* BRIEF:
Word for word, restate the listing that follows and leave out the images.

* SUPPLIED DATA:
★ ★ ★ ★ ★
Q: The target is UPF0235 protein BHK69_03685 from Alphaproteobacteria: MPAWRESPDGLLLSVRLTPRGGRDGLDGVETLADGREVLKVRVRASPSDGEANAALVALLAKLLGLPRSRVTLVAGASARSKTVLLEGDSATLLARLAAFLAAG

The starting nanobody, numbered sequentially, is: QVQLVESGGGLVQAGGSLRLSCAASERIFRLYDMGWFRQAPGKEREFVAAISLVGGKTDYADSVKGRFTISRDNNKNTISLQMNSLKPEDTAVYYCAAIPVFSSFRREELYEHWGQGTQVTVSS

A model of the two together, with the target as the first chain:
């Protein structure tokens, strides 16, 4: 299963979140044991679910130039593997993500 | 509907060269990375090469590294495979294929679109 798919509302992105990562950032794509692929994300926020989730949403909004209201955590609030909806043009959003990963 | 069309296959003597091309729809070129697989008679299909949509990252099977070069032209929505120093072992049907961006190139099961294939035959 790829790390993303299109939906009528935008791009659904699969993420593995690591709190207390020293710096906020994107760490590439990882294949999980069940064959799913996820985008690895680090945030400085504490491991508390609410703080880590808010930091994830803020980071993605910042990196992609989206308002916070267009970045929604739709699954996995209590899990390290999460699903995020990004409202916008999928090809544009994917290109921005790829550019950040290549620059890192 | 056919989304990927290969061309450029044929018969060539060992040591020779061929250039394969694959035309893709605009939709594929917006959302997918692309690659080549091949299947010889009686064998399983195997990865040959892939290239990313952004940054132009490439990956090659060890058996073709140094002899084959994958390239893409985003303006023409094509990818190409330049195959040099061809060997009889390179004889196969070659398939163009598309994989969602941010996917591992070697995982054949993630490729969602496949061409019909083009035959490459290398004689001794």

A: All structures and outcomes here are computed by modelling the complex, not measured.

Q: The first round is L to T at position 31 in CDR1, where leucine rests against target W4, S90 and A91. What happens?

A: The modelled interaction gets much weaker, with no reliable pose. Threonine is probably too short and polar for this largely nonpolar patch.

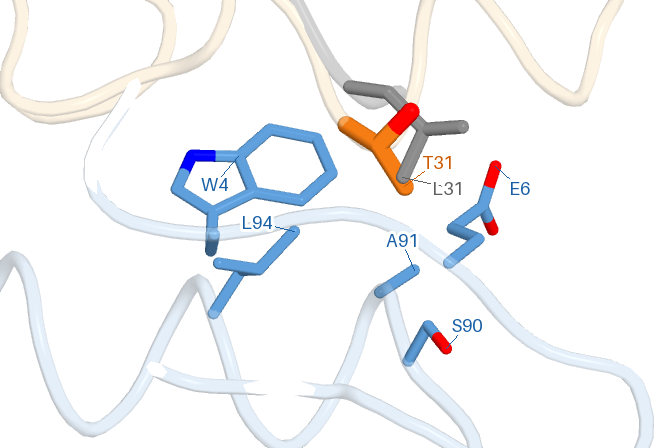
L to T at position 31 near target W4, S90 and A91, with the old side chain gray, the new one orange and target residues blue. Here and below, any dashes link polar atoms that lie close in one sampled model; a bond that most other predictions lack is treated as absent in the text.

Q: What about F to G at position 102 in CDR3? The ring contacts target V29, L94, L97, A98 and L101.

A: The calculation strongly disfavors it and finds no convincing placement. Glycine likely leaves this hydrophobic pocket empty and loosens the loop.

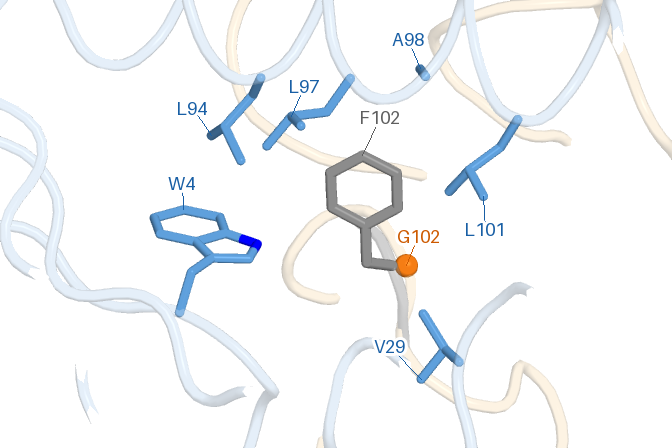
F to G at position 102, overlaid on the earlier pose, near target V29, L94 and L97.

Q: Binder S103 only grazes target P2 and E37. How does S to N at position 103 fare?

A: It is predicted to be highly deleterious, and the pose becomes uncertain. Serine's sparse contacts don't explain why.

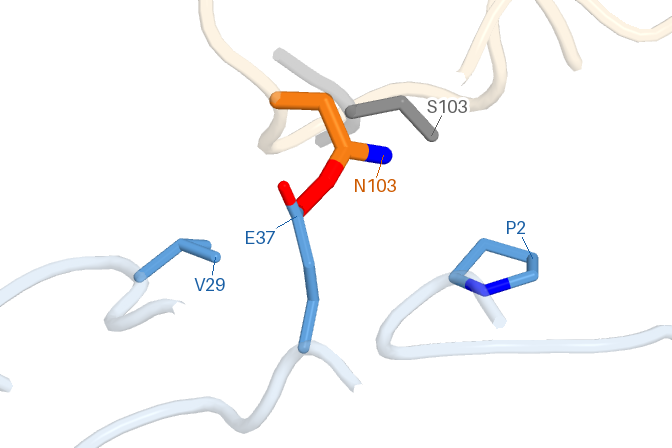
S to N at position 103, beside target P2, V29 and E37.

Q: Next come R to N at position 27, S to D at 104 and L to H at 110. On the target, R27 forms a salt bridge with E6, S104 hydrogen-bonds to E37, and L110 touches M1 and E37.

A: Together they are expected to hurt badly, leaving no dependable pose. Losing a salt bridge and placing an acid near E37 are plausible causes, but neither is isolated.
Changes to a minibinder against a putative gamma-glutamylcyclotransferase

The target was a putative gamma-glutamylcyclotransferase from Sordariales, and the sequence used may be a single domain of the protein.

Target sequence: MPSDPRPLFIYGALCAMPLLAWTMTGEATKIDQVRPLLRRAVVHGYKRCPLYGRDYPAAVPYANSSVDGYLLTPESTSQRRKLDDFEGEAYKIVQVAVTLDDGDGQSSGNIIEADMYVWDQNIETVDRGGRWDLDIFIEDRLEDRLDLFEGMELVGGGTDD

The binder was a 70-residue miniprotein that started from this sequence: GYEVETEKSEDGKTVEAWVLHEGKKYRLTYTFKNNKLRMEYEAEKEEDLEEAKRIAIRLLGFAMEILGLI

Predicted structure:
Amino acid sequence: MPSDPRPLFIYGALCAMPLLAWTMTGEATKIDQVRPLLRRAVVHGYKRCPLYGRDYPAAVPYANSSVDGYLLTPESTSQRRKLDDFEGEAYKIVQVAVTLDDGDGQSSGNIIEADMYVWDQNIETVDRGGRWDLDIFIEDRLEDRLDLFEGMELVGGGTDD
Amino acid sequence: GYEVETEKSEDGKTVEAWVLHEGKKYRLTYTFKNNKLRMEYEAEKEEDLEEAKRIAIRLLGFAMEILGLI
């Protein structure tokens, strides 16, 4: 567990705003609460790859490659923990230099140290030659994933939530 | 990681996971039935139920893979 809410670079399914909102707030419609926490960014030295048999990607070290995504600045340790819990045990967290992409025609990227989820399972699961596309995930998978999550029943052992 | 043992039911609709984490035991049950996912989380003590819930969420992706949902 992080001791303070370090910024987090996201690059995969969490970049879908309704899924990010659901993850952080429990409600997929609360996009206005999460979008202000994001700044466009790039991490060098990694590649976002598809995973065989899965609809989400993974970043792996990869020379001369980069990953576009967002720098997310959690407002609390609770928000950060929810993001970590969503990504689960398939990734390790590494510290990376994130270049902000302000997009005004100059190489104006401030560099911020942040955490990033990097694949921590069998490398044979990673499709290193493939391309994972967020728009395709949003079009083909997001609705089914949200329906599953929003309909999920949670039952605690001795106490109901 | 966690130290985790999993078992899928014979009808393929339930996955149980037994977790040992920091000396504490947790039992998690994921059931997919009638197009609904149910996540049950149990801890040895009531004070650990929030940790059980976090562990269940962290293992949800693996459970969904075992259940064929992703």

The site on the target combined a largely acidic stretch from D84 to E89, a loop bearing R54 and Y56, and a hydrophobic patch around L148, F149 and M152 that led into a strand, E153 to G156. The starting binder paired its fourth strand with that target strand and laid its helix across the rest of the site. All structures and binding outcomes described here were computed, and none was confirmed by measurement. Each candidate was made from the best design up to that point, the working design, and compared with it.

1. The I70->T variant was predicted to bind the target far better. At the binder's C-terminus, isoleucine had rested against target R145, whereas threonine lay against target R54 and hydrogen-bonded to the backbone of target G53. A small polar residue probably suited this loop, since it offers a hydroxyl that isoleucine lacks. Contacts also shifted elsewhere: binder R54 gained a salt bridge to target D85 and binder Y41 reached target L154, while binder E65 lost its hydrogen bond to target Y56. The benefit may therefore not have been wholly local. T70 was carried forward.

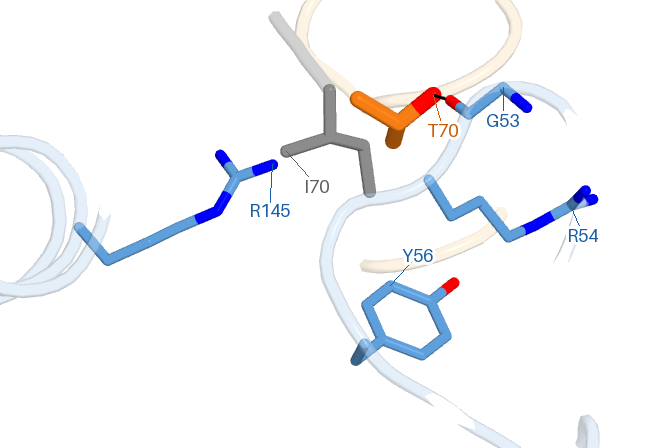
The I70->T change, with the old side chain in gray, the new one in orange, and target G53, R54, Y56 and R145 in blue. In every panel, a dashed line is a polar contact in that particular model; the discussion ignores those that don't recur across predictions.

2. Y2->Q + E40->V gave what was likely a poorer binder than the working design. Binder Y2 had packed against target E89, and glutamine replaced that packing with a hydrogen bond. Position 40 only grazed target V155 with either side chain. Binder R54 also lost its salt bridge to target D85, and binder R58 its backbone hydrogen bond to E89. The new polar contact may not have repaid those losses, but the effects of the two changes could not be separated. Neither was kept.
★ ★ ★ ★ ★
* PROBLEM SOLUTION:
Q: The target is UPF0235 protein BHK69_03685 from Alphaproteobacteria: MPAWRESPDGLLLSVRLTPRGGRDGLDGVETLADGREVLKVRVRASPSDGEANAALVALLAKLLGLPRSRVTLVAGASARSKTVLLEGDSATLLARLAAFLAAG

The starting nanobody, numbered sequentially, is: QVQLVESGGGLVQAGGSLRLSCAASERIFRLYDMGWFRQAPGKEREFVAAISLVGGKTDYADSVKGRFTISRDNNKNTISLQMNSLKPEDTAVYYCAAIPVFSSFRREELYEHWGQGTQVTVSS

A model of the two together, with the target as the first chain:
């Protein structure tokens, strides 16, 4: 299963979140044991679910130039593997993500 | 509907060269990375090469590294495979294929679109 798919509302992105990562950032794509692929994300926020989730949403909004209201955590609030909806043009959003990963 | 069309296959003597091309729809070129697989008679299909949509990252099977070069032209929505120093072992049907961006190139099961294939035959 790829790390993303299109939906009528935008791009659904699969993420593995690591709190207390020293710096906020994107760490590439990882294949999980069940064959799913996820985008690895680090945030400085504490491991508390609410703080880590808010930091994830803020980071993605910042990196992609989206308002916070267009970045929604739709699954996995209590899990390290999460699903995020990004409202916008999928090809544009994917290109921005790829550019950040290549620059890192 | 056919989304990927290969061309450029044929018969060539060992040591020779061929250039394969694959035309893709605009939709594929917006959302997918692309690659080549091949299947010889009686064998399983195997990865040959892939290239990313952004940054132009490439990956090659060890058996073709140094002899084959994958390239893409985003303006023409094509990818190409330049195959040099061809060997009889390179004889196969070659398939163009598309994989969602941010996917591992070697995982054949993630490729969602496949061409019909083009035959490459290398004689001794």

A: All structures and outcomes here are computed by modelling the complex, not measured.

Q: The first round is L to T at position 31 in CDR1, where leucine rests against target W4, S90 and A91. What happens?

A: The modelled interaction gets much weaker, with no reliable pose. Threonine is probably too short and polar for this largely nonpolar patch.

L to T at position 31 near target W4, S90 and A91, with the old side chain gray, the new one orange and target residues blue. Here and below, any dashes link polar atoms that lie close in one sampled model; a bond that most other predictions lack is treated as absent in the text.

Q: What about F to G at position 102 in CDR3? The ring contacts target V29, L94, L97, A98 and L101.

A: The calculation strongly disfavors it and finds no convincing placement. Glycine likely leaves this hydrophobic pocket empty and loosens the loop.

F to G at position 102, overlaid on the earlier pose, near target V29, L94 and L97.

Q: Binder S103 only grazes target P2 and E37. How does S to N at position 103 fare?

A: It is predicted to be highly deleterious, and the pose becomes uncertain. Serine's sparse contacts don't explain why.

S to N at position 103, beside target P2, V29 and E37.

Q: Next come R to N at position 27, S to D at 104 and L to H at 110. On the target, R27 forms a salt bridge with E6, S104 hydrogen-bonds to E37, and L110 touches M1 and E37.

A: Together they are expected to hurt badly, leaving no dependable pose. Losing a salt bridge and placing an acid near E37 are plausible causes, but neither is isolated.
Changes to a minibinder against a putative gamma-glutamylcyclotransferase

The target was a putative gamma-glutamylcyclotransferase from Sordariales, and the sequence used may be a single domain of the protein.

Target sequence: MPSDPRPLFIYGALCAMPLLAWTMTGEATKIDQVRPLLRRAVVHGYKRCPLYGRDYPAAVPYANSSVDGYLLTPESTSQRRKLDDFEGEAYKIVQVAVTLDDGDGQSSGNIIEADMYVWDQNIETVDRGGRWDLDIFIEDRLEDRLDLFEGMELVGGGTDD

The binder was a 70-residue miniprotein that started from this sequence: GYEVETEKSEDGKTVEAWVLHEGKKYRLTYTFKNNKLRMEYEAEKEEDLEEAKRIAIRLLGFAMEILGLI

Predicted structure:
Amino acid sequence: MPSDPRPLFIYGALCAMPLLAWTMTGEATKIDQVRPLLRRAVVHGYKRCPLYGRDYPAAVPYANSSVDGYLLTPESTSQRRKLDDFEGEAYKIVQVAVTLDDGDGQSSGNIIEADMYVWDQNIETVDRGGRWDLDIFIEDRLEDRLDLFEGMELVGGGTDD
Amino acid sequence: GYEVETEKSEDGKTVEAWVLHEGKKYRLTYTFKNNKLRMEYEAEKEEDLEEAKRIAIRLLGFAMEILGLI
């Protein structure tokens, strides 16, 4: 567990705003609460790859490659923990230099140290030659994933939530 | 990681996971039935139920893979 809410670079399914909102707030419609926490960014030295048999990607070290995504600045340790819990045990967290992409025609990227989820399972699961596309995930998978999550029943052992 | 043992039911609709984490035991049950996912989380003590819930969420992706949902 992080001791303070370090910024987090996201690059995969969490970049879908309704899924990010659901993850952080429990409600997929609360996009206005999460979008202000994001700044466009790039991490060098990694590649976002598809995973065989899965609809989400993974970043792996990869020379001369980069990953576009967002720098997310959690407002609390609770928000950060929810993001970590969503990504689960398939990734390790590494510290990376994130270049902000302000997009005004100059190489104006401030560099911020942040955490990033990097694949921590069998490398044979990673499709290193493939391309994972967020728009395709949003079009083909997001609705089914949200329906599953929003309909999920949670039952605690001795106490109901 | 966690130290985790999993078992899928014979009808393929339930996955149980037994977790040992920091000396504490947790039992998690994921059931997919009638197009609904149910996540049950149990801890040895009531004070650990929030940790059980976090562990269940962290293992949800693996459970969904075992259940064929992703």

The site on the target combined a largely acidic stretch from D84 to E89, a loop bearing R54 and Y56, and a hydrophobic patch around L148, F149 and M152 that led into a strand, E153 to G156. The starting binder paired its fourth strand with that target strand and laid its helix across the rest of the site. All structures and binding outcomes described here were computed, and none was confirmed by measurement. Each candidate was made from the best design up to that point, the working design, and compared with it.

1. The I70->T variant was predicted to bind the target far better. At the binder's C-terminus, isoleucine had rested against target R145, whereas threonine lay against target R54 and hydrogen-bonded to the backbone of target G53. A small polar residue probably suited this loop, since it offers a hydroxyl that isoleucine lacks. Contacts also shifted elsewhere: binder R54 gained a salt bridge to target D85 and binder Y41 reached target L154, while binder E65 lost its hydrogen bond to target Y56. The benefit may therefore not have been wholly local. T70 was carried forward.

The I70->T change, with the old side chain in gray, the new one in orange, and target G53, R54, Y56 and R145 in blue. In every panel, a dashed line is a polar contact in that particular model; the discussion ignores those that don't recur across predictions.

2. Y2->Q + E40->V gave what was likely a poorer binder than the working design. Binder Y2 had packed against target E89, and glutamine replaced that packing with a hydrogen bond. Position 40 only grazed target V155 with either side chain. Binder R54 also lost its salt bridge to target D85, and binder R58 its backbone hydrogen bond to E89. The new polar contact may not have repaid those losses, but the effects of the two changes could not be separated. Neither was kept.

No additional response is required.